こうした動向は、日本でも広がっている。国民主権党の平塚正幸氏は8月9日に渋谷でマスクを着用しないデモ「第10回クラスターデモ」を行い、その後、マスクを着けずに山手線に乗り一周する「クラスタージャック」を決行した。この中に、自覚症状のない陽性者が混じっていれば、この集団内部にも、同じ車両に乗りあわせた人々にも感染させた可能性がある。
▲国民主権党のHP
また、8月24日には、「新型コロナウイルスは存在しない」「コッホの4原則の条件に新型コロナウイルスは満たしていない」と主張する徳島大学の大橋眞名誉教授が、議員会館の院内集会という形で、講演会を開き、110数名がマスクなしで参加した(IWJスタッフを除く)。

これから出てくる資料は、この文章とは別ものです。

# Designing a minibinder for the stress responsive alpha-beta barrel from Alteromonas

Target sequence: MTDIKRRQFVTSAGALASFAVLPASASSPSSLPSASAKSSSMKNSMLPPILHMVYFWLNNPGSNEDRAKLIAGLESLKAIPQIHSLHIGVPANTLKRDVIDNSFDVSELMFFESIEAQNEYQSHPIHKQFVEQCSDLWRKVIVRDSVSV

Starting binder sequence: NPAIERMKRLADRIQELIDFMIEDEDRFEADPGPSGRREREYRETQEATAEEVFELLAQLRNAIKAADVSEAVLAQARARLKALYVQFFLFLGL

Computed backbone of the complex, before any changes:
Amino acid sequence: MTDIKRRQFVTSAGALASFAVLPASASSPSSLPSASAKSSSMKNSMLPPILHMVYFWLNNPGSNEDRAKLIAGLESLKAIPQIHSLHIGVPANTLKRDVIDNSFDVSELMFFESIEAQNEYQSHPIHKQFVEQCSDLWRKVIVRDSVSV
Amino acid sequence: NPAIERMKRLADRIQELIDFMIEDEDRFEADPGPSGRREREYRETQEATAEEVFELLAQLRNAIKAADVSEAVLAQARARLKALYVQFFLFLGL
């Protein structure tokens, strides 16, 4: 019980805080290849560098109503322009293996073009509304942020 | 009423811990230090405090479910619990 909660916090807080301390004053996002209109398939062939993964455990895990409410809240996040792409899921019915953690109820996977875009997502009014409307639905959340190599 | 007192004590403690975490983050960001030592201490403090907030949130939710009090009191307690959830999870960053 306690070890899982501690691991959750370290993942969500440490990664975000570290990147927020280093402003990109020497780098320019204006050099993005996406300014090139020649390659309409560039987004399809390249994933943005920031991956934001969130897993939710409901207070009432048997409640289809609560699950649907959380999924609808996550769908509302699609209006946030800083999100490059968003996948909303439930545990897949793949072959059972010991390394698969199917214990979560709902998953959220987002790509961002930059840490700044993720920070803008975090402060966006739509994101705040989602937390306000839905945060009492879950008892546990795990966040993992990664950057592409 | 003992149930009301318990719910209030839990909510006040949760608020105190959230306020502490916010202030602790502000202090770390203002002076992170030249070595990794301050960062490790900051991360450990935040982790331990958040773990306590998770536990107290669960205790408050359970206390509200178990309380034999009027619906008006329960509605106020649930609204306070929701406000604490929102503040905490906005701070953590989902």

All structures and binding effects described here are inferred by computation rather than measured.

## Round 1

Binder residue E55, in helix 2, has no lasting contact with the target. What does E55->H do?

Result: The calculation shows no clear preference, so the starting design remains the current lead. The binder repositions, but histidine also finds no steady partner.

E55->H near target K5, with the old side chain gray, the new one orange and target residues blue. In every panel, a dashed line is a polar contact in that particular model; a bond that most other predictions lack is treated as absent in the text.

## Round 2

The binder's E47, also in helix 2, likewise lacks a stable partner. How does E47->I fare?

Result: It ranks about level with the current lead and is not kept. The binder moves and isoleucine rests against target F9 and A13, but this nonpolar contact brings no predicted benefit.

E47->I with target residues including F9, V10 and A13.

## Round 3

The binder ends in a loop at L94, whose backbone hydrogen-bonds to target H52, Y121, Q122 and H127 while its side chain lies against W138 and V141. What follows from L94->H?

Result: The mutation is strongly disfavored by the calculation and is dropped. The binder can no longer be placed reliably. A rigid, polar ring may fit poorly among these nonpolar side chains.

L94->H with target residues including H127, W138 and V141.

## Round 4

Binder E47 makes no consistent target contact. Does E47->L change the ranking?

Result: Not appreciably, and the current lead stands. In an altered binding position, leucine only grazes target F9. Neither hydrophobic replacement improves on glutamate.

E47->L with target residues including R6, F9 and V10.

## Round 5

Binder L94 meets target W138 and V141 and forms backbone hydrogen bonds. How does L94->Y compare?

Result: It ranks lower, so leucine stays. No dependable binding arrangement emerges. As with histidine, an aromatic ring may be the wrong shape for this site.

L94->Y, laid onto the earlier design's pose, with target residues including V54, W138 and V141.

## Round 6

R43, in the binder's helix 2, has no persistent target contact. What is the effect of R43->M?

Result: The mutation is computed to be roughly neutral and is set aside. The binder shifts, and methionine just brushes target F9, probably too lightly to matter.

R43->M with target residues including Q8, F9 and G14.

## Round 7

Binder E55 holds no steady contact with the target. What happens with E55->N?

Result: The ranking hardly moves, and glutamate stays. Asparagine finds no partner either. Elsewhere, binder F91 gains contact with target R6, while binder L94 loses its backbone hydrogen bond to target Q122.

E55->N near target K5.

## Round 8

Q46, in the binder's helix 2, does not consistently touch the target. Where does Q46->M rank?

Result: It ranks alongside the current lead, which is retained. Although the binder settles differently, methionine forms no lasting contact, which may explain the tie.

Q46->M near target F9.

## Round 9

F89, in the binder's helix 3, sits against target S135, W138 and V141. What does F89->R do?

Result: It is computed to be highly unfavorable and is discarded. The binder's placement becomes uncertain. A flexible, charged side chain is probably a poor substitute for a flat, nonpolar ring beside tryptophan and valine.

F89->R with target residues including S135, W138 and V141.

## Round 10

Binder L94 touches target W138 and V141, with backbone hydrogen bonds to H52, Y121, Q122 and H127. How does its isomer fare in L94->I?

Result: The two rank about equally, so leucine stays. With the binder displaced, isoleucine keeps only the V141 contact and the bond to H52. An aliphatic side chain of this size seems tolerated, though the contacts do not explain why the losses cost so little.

その講演会は5時間にも及んた。
▲大橋眞・徳島大学名誉教授(徳島大学のHPより)
日本での「反コロナ」「反マスク」「反ワクチン」主義者は、バラバラではあるものの、連動する動きもみられ、新型コロナウイルスに対する、多くの人々の、感染予防行動の努力を台なしにする可能性がある。

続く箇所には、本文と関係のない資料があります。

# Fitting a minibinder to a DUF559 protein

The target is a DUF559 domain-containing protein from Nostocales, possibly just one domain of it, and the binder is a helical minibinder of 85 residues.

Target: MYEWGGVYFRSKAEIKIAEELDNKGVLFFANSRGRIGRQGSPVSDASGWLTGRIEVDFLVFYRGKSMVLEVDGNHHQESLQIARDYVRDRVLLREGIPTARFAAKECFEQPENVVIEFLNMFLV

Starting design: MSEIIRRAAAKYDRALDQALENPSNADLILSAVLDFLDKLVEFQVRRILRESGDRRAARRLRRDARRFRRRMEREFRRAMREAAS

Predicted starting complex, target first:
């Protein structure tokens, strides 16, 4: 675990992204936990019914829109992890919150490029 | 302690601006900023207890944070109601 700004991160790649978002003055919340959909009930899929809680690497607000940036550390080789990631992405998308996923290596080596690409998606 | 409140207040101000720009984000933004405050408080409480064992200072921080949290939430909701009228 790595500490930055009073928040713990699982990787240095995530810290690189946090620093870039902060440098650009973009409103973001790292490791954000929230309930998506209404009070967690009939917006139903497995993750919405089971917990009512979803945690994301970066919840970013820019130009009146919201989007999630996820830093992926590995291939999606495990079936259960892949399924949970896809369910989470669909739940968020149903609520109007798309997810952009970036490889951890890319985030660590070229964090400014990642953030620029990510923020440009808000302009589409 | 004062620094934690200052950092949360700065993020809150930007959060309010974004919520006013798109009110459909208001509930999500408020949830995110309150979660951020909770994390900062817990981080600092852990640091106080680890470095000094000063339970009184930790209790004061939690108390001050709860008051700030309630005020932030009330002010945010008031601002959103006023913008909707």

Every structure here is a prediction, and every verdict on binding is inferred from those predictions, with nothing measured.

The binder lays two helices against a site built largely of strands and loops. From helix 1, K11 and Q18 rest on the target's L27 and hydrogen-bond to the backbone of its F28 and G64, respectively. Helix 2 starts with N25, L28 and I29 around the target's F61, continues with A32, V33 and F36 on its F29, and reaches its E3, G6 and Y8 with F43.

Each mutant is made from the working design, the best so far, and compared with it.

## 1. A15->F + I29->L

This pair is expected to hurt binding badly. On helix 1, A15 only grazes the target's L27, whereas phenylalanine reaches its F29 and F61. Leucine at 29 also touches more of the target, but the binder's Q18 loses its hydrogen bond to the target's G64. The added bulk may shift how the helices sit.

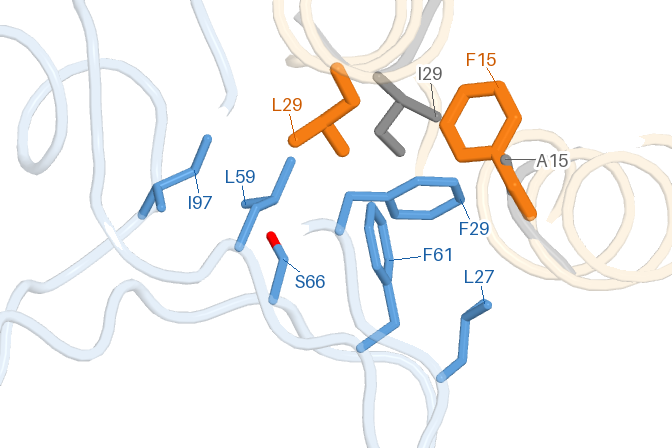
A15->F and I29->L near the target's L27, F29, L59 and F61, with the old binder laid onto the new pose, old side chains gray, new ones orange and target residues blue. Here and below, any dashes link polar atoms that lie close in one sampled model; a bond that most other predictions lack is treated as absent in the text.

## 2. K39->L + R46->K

これは、いうならば、「権利」と「権利」のぶつかりあいである。
「マスクをしない自由」「マスクをしない権利」を声高に叫んで行動する人々の「自由」や「権利」を認めるとしても、コロナを恐れ、マスクをして感染しない・させない予防行動を徹底している他の大ぜいの人々を脅かし、巻き込んで、彼らの「予防する権利や自由」を侵害していい、という理屈にはなりらない。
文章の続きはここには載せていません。